El exdirector de Fedesarrollo Luis Fernando Mejía lanzó una advertencia directa al Gobierno sobre la posibilidad de impulsar un nuevo aumento del salario mínimo en medio del actual contexto económico. Según su análisis, insistir en esa estrategia podría agravar las presiones inflacionarias y desencadenar una cadena de efectos adversos que terminarían afectando, sobre todo, a los hogares más vulnerables.
Para Mejía, la discusión no puede desligarse de las decisiones recientes del Banco de la República, que optó por mantener una política monetaria restrictiva, elevando las tasas de interés como respuesta al comportamiento de los precios. En su concepto, una de las razones de fondo que explica ese endurecimiento ha sido precisamente el fuerte incremento del salario mínimo para este año, que superó el 23%.

“Es una muy mala idea que el Gobierno esté pensando en subir el salario mínimo producto de las decisiones que ha adoptado el Banco de la República en términos de subir su tasa de interés”, advirtió. A su juicio, ese aumento ya tuvo efectos visibles en las expectativas de inflación: “antes estaban por debajo del 5%, ahora estamos hablando de una expectativa que supera el 6,4% al cierre de este año”.
El economista explicó que insistir en nuevos incrementos podría alimentar un círculo difícil de contener. “Si el Gobierno insiste con esta estrategia, lo que va a generar es un aumento adicional de las expectativas de inflación y de la inflación para este año, lo que obligará al Banco Central a subir aún más su tasa de interés”, señaló. Ese escenario, añadió, podría derivar en una dinámica que describió como una “espiral inflacionaria”.

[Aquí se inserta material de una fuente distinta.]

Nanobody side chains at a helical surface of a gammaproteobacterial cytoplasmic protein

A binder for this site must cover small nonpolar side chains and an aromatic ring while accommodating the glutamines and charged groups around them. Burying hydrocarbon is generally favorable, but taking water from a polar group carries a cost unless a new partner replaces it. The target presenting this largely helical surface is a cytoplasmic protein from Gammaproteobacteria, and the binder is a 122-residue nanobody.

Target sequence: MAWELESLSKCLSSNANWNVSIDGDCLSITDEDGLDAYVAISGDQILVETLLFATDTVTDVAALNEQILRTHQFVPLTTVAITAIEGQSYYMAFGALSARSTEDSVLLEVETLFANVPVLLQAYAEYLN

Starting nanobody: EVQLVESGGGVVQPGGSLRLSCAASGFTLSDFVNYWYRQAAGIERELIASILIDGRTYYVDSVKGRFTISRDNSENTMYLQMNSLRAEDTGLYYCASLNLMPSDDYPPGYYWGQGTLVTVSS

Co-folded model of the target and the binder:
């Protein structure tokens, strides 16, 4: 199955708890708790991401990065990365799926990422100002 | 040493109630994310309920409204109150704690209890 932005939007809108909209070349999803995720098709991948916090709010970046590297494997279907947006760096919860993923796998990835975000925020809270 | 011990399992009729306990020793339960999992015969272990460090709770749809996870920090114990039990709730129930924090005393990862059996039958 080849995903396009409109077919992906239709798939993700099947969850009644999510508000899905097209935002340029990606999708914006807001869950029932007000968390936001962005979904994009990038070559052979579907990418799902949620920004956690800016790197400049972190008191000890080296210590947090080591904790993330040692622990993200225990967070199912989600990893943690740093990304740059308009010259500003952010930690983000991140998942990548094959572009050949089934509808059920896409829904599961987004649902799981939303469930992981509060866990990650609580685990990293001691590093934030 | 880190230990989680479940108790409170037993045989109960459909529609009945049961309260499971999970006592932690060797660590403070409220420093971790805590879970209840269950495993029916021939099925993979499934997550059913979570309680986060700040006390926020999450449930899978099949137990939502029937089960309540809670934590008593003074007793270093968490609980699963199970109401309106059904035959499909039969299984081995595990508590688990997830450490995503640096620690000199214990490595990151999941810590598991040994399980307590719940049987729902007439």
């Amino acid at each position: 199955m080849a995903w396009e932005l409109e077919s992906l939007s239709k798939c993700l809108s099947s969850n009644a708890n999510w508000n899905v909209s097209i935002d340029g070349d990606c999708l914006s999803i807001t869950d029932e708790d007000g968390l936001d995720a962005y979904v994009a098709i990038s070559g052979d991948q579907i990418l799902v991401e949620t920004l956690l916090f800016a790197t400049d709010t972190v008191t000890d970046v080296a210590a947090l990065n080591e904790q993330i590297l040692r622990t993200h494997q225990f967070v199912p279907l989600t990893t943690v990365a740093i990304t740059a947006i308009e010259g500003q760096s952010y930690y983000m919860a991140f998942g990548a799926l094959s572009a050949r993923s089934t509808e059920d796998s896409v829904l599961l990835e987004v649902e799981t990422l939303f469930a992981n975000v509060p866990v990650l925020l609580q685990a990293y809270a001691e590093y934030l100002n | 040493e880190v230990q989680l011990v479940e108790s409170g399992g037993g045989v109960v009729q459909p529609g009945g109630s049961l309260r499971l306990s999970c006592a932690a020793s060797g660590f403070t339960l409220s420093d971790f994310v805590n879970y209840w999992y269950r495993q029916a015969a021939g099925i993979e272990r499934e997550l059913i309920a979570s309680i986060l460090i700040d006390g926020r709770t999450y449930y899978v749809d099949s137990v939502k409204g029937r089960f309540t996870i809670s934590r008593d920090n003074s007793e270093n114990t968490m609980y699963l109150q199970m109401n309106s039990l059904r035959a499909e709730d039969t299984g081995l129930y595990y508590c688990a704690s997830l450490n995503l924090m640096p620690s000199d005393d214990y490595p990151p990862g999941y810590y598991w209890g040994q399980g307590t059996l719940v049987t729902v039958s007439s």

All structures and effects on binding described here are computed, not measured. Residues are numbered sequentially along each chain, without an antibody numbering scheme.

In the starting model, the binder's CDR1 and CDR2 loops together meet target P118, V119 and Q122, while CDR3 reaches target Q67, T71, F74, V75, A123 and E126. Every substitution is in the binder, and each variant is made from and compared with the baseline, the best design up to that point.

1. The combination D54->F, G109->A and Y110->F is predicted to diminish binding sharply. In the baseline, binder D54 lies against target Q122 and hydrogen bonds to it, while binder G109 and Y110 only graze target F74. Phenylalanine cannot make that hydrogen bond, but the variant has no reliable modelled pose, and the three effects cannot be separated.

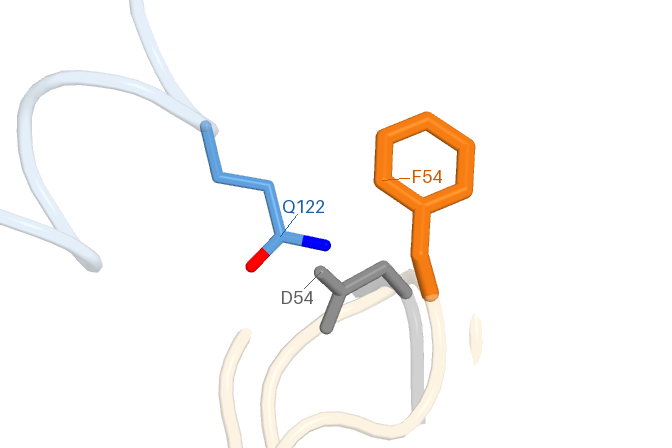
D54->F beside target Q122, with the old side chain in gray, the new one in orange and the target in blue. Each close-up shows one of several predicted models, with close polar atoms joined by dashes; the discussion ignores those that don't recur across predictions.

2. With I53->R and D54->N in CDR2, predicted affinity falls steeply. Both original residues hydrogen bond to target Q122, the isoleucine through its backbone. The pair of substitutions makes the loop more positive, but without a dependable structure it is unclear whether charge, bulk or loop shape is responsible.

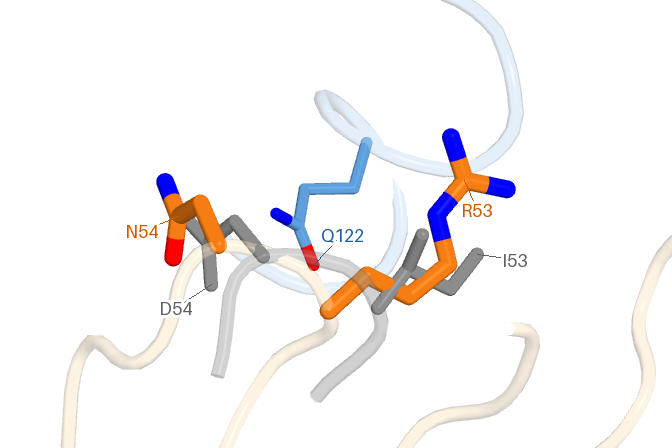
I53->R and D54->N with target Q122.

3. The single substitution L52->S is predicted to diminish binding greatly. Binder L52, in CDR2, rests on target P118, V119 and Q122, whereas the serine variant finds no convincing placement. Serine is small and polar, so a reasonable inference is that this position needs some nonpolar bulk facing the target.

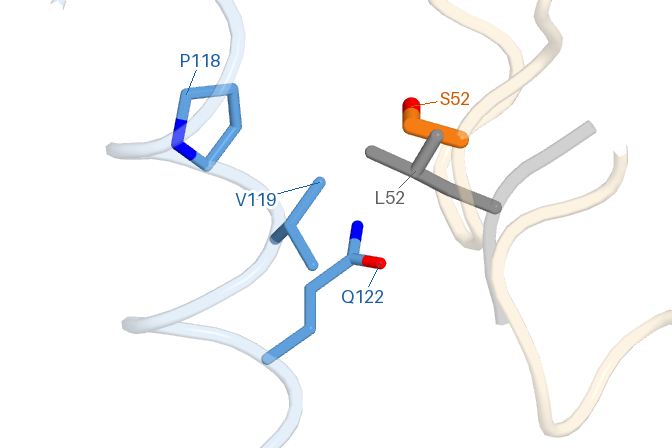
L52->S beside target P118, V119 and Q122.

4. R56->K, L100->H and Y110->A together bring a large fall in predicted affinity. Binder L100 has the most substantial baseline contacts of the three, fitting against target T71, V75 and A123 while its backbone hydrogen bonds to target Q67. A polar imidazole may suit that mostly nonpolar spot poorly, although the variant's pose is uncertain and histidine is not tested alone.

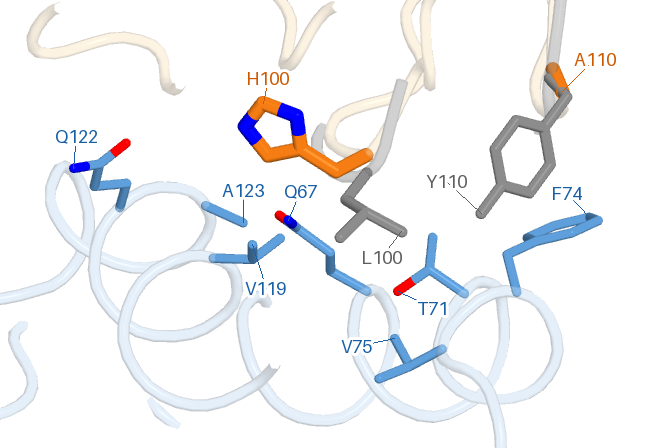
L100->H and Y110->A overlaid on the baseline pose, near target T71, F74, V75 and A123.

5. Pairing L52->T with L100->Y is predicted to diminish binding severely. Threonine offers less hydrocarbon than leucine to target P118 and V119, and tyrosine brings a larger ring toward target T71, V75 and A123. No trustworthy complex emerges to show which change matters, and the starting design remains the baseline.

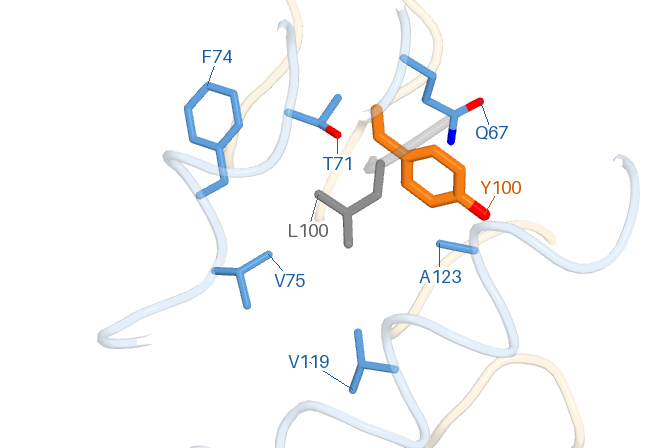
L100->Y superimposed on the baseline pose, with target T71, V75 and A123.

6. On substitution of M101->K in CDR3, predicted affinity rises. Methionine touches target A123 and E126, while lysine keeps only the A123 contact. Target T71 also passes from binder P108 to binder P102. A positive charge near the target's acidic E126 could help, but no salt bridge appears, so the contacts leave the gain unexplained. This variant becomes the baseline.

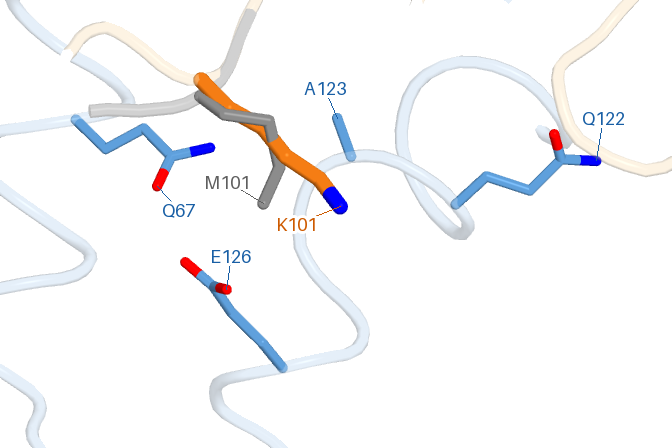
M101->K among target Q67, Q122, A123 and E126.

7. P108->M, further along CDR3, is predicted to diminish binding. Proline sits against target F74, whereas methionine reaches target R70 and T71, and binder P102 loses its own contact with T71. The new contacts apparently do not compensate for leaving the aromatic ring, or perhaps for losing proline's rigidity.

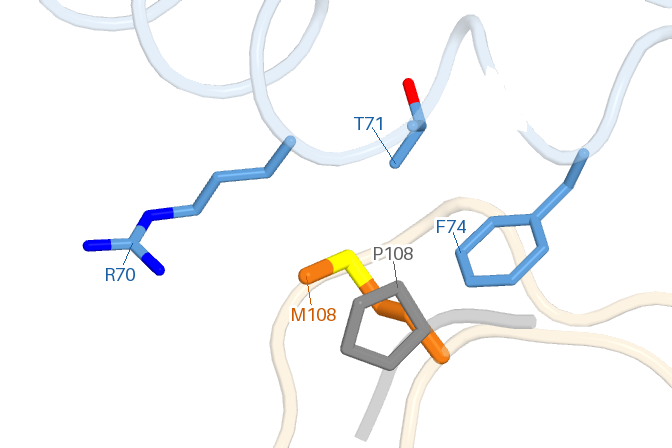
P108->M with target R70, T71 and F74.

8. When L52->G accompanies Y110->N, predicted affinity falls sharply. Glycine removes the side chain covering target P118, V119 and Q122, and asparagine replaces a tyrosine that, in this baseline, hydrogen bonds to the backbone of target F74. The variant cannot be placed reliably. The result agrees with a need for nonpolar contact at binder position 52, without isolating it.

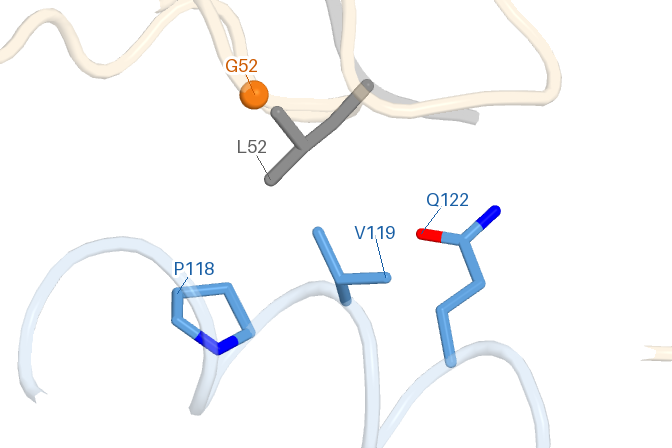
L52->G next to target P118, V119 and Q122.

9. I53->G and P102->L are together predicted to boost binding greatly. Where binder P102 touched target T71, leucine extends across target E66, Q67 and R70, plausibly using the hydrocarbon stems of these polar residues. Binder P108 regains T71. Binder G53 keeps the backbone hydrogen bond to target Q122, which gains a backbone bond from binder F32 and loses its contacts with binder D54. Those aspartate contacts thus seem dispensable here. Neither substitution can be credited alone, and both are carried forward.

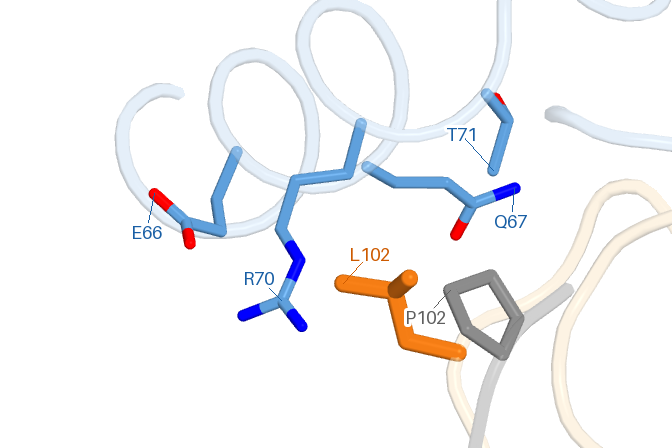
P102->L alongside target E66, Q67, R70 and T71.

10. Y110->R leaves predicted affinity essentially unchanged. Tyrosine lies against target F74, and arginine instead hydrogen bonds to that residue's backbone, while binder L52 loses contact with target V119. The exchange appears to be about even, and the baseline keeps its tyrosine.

En términos prácticos, el mecanismo sería el siguiente, aumentos reiterados del salario mínimo presionan los costos y las expectativas de precios, lo que eleva la inflación; a su vez, el banco central responde con tasas de interés más altas para contenerla; y, frente a ese encarecimiento del crédito y la pérdida de poder adquisitivo, el Gobierno podría verse tentado a decretar nuevos incrementos salariales. “Mayor aumento del salario mínimo, mayor inflación, tasas de interés más altas y, por ende, otra vez el Gobierno tratando de compensar con subas adicionales del salario mínimo”, resumió.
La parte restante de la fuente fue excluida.